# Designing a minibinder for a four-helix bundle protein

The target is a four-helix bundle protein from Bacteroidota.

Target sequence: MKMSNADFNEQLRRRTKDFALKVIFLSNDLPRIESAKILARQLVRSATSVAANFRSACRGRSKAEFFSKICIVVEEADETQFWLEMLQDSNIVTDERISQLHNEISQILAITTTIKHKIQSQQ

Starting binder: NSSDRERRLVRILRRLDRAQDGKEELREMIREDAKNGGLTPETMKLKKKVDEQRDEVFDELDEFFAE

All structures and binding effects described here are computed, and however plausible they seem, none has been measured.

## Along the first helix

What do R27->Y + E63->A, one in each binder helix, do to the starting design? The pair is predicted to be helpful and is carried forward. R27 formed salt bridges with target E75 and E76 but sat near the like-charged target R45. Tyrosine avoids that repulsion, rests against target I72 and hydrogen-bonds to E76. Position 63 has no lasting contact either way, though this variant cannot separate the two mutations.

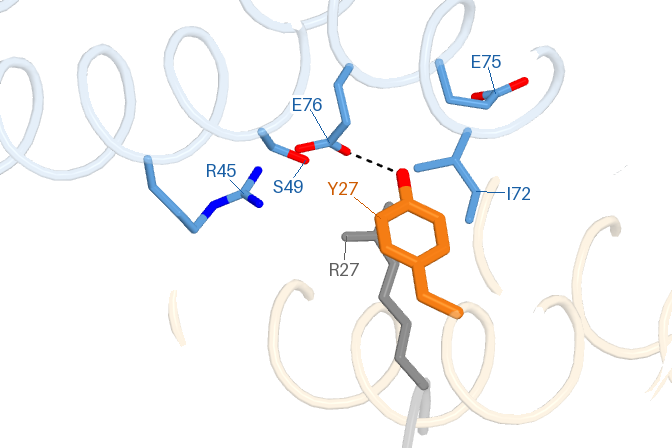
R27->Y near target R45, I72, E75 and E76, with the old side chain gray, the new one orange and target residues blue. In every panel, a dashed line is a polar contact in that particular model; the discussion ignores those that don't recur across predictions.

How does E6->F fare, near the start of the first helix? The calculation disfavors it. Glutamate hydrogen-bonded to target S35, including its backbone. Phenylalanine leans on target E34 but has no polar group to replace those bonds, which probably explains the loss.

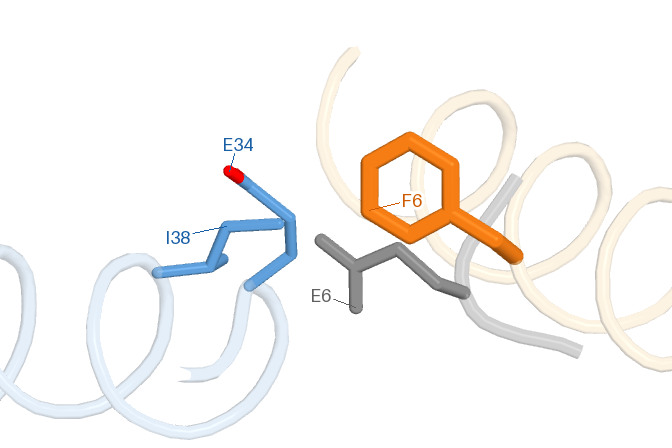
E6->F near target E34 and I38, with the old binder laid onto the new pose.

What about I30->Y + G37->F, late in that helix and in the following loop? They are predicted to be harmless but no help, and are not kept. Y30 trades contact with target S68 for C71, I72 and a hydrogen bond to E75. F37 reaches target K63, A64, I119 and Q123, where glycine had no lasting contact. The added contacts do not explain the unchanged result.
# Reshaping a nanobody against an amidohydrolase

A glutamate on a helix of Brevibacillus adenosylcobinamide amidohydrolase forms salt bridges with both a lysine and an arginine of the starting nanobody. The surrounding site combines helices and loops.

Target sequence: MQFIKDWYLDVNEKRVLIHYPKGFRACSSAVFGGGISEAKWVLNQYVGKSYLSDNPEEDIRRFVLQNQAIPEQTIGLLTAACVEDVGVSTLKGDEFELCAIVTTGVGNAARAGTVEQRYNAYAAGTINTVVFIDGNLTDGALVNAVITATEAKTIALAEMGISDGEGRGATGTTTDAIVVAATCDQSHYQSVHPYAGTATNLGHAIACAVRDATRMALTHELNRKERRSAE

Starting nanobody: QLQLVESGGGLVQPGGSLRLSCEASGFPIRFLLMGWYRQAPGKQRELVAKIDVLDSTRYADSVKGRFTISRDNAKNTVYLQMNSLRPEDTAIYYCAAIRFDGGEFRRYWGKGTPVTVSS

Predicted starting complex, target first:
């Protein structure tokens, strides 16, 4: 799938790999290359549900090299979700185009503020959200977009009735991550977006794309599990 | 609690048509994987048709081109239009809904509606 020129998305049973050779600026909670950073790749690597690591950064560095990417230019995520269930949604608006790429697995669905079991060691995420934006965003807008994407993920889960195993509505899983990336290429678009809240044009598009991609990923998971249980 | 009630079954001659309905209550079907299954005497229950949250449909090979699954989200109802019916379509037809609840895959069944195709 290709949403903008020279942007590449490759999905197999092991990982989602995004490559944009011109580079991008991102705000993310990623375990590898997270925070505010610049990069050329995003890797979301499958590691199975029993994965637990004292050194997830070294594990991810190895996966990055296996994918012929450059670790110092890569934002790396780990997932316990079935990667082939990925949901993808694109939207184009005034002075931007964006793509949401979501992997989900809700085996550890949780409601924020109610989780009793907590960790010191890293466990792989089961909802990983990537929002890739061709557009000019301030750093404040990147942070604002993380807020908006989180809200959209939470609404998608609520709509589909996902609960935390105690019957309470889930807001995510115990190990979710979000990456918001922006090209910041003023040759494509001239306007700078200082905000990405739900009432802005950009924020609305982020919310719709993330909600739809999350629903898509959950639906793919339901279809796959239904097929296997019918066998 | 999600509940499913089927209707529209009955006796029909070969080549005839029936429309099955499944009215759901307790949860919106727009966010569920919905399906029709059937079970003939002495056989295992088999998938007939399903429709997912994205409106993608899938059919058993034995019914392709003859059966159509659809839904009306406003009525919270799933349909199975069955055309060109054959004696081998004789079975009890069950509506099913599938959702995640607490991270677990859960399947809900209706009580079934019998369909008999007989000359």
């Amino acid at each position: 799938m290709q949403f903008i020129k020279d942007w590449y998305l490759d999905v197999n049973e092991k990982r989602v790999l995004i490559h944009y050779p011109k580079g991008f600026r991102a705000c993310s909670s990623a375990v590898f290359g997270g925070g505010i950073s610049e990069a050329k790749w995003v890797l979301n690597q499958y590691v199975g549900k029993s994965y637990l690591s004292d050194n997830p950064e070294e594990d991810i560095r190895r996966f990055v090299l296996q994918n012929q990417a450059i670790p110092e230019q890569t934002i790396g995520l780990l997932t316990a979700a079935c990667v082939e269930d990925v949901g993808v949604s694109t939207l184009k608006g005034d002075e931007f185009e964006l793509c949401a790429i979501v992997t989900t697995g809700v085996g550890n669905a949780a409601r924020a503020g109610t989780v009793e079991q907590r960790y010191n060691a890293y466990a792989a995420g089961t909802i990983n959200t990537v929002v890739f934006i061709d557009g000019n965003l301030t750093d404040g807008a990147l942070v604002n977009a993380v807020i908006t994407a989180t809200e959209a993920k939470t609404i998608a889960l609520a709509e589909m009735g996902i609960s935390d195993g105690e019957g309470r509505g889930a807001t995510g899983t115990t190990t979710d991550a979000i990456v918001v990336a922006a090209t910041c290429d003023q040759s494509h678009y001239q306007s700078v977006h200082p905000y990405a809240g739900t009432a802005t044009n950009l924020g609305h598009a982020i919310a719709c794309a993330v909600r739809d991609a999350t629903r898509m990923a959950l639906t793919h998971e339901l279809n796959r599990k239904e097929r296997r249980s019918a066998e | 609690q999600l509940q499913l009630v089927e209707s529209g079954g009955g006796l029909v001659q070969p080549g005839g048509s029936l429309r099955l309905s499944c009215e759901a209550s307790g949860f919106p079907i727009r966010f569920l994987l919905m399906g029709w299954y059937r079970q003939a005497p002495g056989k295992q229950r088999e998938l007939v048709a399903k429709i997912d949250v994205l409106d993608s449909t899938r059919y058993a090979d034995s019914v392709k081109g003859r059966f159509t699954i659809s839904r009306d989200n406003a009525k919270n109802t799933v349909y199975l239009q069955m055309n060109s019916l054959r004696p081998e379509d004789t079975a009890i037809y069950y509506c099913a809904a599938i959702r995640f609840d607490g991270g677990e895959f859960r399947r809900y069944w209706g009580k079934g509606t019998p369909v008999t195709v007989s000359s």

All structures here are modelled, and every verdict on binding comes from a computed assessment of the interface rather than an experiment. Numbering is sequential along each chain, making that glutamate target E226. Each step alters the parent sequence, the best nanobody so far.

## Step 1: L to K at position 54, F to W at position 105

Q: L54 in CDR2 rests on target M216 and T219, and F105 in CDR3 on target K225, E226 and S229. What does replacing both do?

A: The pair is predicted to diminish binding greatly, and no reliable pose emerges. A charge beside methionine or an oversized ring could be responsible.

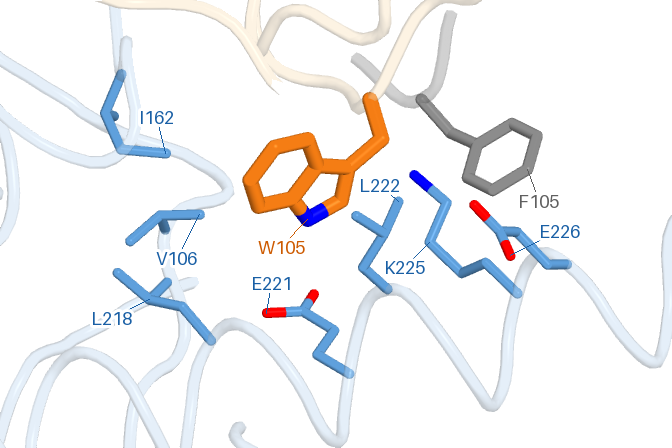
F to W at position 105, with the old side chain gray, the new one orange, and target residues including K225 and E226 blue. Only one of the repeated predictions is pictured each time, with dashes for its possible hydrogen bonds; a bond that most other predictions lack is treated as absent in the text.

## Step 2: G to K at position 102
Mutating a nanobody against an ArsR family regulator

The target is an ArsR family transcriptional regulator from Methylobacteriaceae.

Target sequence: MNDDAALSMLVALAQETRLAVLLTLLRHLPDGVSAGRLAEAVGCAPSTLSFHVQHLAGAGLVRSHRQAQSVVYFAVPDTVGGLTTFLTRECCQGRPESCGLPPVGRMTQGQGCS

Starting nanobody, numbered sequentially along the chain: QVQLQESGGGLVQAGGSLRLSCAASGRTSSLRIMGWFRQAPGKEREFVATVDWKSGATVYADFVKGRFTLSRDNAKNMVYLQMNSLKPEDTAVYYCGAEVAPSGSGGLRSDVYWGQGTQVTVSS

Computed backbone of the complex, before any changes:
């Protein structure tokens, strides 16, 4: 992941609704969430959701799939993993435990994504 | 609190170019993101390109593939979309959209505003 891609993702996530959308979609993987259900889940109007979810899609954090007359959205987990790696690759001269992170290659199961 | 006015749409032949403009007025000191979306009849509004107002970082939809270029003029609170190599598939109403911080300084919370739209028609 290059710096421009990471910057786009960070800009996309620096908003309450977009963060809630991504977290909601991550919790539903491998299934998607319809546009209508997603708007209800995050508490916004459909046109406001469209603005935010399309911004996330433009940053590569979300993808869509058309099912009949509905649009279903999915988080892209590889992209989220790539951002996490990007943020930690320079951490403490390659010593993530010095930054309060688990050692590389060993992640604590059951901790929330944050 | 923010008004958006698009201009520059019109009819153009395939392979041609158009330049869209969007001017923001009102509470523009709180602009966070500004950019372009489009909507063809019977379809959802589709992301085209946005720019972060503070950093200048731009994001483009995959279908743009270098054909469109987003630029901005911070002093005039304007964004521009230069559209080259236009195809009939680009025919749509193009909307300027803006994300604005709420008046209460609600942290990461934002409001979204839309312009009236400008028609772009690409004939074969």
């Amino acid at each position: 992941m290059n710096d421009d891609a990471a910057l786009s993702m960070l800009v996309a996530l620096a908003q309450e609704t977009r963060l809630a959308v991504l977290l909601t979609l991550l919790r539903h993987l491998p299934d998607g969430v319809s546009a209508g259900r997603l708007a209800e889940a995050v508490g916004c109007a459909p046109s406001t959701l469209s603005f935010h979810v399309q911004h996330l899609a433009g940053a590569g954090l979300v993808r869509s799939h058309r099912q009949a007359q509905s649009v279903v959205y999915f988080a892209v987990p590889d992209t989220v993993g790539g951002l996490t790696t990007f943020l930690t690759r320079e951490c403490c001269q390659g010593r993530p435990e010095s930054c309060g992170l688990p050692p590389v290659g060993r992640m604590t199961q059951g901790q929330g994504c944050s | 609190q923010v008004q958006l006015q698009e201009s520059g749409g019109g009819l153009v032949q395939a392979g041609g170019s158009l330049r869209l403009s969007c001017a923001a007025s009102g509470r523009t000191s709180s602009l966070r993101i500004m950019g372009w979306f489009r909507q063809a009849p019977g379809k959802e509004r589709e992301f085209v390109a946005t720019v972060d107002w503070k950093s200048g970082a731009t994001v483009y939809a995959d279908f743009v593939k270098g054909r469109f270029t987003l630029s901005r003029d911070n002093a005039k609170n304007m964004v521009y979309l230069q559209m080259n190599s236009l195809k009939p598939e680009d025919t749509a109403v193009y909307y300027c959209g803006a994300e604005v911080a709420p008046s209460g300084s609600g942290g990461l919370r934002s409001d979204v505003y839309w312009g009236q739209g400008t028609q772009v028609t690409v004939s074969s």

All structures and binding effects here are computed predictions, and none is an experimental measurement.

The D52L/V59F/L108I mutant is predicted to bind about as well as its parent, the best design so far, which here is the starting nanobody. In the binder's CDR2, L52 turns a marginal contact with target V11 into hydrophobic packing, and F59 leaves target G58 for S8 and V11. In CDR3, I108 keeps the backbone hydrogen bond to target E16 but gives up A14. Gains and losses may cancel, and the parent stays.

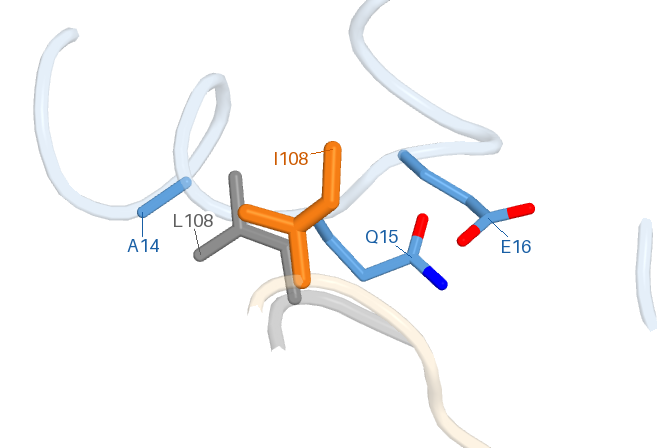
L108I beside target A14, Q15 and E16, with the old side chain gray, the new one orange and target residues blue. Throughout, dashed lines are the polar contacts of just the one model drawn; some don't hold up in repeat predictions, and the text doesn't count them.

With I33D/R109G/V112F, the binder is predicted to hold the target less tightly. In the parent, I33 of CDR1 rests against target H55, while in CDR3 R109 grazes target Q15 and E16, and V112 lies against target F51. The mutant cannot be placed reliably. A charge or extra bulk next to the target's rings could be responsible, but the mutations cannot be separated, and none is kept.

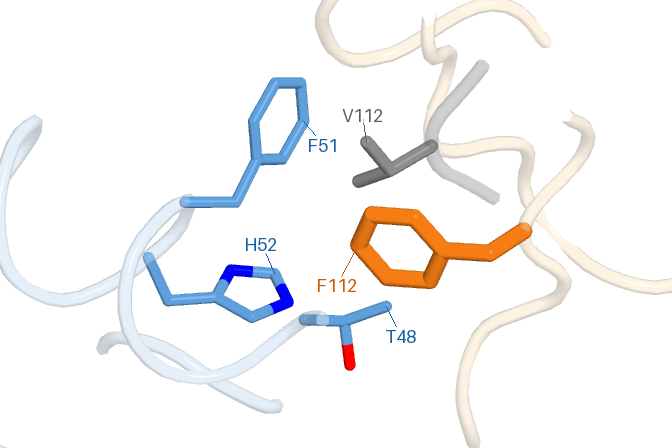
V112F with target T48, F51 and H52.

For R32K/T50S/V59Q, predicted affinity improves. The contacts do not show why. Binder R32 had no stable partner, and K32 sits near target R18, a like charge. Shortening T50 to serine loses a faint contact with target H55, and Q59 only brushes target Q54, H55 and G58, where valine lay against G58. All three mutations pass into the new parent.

WHAT IS BEING ASKED ::
In the entries above, take the line containing "V112F with target T48, F51 and H52." and each later line through the last, and repeat them exactly. Output nothing else.

TASK RESULT ::
V112F with target T48, F51 and H52.

For R32K/T50S/V59Q, predicted affinity improves. The contacts do not show why. Binder R32 had no stable partner, and K32 sits near target R18, a like charge. Shortening T50 to serine loses a faint contact with target H55, and Q59 only brushes target Q54, H55 and G58, where valine lay against G58. All three mutations pass into the new parent.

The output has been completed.